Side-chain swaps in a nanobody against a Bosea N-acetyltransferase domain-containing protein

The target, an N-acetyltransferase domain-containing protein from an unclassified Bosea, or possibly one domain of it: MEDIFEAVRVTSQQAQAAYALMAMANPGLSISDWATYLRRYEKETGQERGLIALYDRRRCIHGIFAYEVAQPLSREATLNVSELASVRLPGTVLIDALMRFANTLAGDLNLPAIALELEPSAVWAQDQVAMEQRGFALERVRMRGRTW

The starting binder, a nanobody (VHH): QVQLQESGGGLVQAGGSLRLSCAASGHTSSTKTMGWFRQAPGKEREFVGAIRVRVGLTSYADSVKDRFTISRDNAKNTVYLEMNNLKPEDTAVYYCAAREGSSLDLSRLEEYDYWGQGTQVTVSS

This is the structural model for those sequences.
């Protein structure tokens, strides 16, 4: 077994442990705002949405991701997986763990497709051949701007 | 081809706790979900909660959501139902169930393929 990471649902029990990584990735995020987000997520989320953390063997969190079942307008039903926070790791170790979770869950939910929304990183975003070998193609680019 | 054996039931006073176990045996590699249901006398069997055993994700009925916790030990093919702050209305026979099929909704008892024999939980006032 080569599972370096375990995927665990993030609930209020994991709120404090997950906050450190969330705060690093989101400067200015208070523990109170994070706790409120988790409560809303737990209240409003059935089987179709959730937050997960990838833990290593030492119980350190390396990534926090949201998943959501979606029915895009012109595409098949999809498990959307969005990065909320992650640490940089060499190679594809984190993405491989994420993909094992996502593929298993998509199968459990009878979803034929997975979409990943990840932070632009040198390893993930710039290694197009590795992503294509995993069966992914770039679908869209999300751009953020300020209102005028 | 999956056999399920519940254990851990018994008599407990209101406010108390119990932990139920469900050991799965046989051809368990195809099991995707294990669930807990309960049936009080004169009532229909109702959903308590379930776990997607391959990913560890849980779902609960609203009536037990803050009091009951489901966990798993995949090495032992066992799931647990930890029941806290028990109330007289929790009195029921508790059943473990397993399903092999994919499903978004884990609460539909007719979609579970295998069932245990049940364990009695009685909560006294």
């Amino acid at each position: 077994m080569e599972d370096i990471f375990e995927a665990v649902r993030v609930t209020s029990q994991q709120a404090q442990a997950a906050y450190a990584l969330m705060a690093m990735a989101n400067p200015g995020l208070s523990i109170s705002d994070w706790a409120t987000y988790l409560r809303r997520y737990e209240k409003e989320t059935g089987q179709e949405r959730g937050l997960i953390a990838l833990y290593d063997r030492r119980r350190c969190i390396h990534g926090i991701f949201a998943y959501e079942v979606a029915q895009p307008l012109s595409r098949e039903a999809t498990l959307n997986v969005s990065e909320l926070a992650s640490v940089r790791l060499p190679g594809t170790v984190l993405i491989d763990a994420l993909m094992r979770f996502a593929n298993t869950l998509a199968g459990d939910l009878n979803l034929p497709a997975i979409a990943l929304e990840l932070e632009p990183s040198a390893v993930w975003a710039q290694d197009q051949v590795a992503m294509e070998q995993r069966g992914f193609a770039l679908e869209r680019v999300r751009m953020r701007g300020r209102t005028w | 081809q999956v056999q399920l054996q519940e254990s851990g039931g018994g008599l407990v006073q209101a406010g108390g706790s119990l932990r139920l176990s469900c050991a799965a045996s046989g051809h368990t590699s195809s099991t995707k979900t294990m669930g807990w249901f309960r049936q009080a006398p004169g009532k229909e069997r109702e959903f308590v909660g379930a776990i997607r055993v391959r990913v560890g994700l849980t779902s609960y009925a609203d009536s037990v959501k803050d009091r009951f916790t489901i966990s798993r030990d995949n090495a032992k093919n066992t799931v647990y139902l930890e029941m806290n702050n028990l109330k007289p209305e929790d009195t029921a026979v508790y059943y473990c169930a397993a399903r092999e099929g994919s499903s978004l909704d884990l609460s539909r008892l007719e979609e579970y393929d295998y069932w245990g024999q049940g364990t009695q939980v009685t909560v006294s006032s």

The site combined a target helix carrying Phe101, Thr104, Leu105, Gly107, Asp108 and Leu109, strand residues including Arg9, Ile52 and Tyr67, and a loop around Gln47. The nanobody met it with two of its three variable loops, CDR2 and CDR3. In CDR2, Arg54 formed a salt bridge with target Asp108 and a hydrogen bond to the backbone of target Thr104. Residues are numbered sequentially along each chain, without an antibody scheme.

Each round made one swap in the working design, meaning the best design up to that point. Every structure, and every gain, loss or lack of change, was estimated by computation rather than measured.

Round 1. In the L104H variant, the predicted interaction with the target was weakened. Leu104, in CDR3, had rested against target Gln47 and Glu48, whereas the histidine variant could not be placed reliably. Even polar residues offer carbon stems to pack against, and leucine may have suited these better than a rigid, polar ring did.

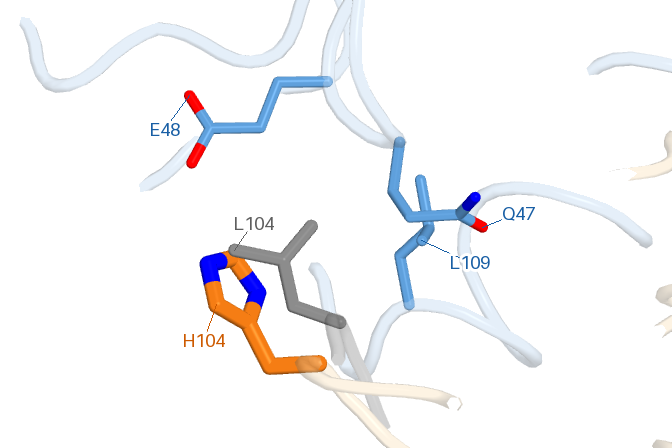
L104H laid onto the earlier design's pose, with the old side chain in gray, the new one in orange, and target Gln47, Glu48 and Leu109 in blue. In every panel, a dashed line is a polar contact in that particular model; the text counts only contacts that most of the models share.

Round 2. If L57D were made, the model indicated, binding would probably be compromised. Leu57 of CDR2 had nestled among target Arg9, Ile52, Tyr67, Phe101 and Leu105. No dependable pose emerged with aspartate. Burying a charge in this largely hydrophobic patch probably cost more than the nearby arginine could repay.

...

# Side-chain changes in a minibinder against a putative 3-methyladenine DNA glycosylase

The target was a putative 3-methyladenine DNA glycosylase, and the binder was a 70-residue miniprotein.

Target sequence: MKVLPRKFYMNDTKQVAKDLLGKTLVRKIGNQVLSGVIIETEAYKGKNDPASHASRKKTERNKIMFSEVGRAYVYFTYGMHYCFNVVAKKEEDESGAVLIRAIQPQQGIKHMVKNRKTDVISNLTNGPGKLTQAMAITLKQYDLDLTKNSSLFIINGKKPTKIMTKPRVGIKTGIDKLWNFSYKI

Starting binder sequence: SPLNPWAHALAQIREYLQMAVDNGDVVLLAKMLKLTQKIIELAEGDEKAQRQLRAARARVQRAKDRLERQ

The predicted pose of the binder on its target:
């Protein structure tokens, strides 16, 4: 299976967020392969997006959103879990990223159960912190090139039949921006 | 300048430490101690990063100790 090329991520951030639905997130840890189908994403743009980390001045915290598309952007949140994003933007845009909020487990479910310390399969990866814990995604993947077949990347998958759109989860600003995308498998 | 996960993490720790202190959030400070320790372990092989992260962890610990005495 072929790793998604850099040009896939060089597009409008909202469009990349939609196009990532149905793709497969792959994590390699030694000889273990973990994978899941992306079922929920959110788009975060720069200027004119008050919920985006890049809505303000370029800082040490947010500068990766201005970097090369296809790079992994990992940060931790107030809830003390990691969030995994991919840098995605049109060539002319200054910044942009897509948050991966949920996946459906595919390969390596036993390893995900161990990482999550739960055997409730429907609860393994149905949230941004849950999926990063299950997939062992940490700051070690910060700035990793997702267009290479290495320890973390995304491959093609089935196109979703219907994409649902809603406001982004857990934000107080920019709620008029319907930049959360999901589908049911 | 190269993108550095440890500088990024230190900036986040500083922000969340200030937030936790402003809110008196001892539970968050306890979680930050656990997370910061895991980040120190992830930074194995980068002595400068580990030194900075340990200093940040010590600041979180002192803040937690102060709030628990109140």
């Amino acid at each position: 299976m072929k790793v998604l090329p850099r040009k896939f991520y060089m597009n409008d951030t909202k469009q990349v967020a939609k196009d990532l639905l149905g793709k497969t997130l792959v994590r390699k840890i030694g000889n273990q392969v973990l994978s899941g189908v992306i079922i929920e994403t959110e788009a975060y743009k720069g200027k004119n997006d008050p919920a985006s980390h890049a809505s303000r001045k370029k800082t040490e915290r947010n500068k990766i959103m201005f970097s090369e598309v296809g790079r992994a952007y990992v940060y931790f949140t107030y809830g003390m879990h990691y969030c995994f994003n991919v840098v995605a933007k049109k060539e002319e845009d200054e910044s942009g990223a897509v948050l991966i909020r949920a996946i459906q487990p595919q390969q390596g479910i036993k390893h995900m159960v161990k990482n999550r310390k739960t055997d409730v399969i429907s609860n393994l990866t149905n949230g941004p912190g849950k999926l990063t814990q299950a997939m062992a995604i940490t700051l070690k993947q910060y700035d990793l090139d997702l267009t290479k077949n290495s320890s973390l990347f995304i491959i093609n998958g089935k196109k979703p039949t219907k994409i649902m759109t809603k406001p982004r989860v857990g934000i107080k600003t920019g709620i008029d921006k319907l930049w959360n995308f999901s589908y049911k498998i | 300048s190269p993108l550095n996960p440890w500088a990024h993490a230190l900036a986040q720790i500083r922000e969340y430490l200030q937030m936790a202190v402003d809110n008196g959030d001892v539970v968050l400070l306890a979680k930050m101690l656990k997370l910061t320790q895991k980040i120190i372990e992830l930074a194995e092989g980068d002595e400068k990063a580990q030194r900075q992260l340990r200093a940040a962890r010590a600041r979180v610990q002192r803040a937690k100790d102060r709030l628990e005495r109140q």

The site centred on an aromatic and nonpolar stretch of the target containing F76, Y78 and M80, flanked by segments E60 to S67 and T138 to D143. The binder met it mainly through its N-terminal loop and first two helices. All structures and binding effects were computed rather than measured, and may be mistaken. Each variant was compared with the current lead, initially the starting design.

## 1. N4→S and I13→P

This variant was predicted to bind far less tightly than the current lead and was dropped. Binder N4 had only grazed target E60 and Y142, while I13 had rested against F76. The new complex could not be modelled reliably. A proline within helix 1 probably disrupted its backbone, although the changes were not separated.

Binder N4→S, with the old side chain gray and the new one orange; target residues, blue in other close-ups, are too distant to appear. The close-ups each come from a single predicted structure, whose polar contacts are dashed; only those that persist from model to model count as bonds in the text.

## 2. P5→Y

--

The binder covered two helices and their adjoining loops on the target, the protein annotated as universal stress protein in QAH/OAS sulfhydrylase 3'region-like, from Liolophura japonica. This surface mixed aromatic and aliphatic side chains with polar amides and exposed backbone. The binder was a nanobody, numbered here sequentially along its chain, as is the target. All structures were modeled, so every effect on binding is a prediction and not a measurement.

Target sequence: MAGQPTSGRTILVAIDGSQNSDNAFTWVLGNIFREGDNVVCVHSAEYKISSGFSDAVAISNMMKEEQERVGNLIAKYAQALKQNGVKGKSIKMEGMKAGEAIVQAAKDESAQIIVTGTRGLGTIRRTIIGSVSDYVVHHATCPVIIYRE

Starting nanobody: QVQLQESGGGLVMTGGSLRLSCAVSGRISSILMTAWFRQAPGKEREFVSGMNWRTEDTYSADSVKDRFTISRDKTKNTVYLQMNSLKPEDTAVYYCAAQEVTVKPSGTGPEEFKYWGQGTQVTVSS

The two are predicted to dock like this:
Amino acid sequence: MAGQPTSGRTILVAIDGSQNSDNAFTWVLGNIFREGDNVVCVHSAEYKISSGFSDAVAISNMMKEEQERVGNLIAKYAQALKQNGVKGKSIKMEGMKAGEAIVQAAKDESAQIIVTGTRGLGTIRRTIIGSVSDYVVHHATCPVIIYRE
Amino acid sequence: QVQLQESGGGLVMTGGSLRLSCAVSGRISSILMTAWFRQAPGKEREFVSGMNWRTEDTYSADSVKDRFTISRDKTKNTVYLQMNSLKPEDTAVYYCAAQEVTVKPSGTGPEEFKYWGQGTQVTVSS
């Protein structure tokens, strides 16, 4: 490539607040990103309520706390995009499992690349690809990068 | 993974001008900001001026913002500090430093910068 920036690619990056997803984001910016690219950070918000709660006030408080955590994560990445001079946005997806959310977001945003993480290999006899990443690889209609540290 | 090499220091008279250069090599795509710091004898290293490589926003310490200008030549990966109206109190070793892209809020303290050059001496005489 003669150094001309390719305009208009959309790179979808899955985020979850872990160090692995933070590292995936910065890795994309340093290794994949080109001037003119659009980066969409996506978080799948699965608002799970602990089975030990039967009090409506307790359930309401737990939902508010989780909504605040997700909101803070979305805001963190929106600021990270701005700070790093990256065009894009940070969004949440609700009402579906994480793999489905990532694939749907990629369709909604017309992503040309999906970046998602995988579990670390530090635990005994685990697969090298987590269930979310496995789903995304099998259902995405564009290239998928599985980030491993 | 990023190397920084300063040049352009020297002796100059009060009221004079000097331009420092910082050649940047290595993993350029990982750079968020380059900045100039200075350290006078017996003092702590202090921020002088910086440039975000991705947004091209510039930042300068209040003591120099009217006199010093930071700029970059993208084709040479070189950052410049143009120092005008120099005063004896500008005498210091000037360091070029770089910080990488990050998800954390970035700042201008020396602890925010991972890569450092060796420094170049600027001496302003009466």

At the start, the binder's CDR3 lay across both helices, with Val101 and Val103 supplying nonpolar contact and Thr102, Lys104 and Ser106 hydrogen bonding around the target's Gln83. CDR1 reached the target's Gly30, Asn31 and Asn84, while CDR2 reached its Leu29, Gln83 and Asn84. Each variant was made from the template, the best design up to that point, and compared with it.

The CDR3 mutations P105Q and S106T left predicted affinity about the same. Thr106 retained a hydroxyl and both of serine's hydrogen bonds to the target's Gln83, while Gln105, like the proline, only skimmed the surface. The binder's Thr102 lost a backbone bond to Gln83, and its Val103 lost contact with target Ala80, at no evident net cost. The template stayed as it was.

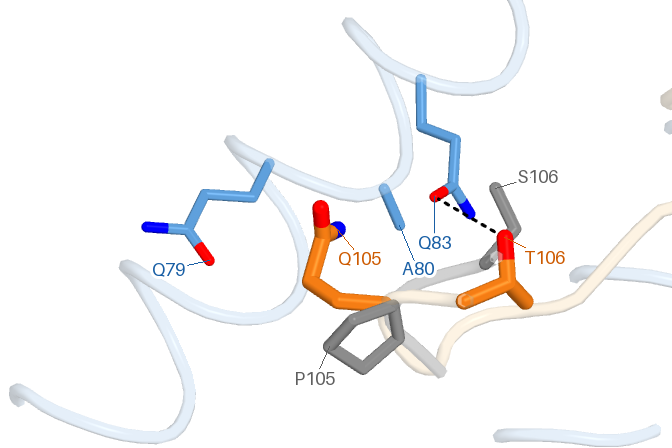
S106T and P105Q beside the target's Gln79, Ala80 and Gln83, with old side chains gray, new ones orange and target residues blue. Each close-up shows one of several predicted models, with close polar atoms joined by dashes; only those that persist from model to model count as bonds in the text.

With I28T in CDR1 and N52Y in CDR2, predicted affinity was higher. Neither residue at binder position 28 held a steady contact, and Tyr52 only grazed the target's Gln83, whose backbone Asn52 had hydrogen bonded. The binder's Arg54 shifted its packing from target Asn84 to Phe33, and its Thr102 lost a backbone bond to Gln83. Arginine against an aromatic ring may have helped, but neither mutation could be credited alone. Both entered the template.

Exercise goal: Would you retype the lines above from the one with "The site centred" down to the one with "## 1. N4→S and I13→P", word for word, both ends included and no other lines?

Response:
The site centred on an aromatic and nonpolar stretch of the target containing F76, Y78 and M80, flanked by segments E60 to S67 and T138 to D143. The binder met it mainly through its N-terminal loop and first two helices. All structures and binding effects were computed rather than measured, and may be mistaken. Each variant was compared with the current lead, initially the starting design.

## 1. N4→S and I13→P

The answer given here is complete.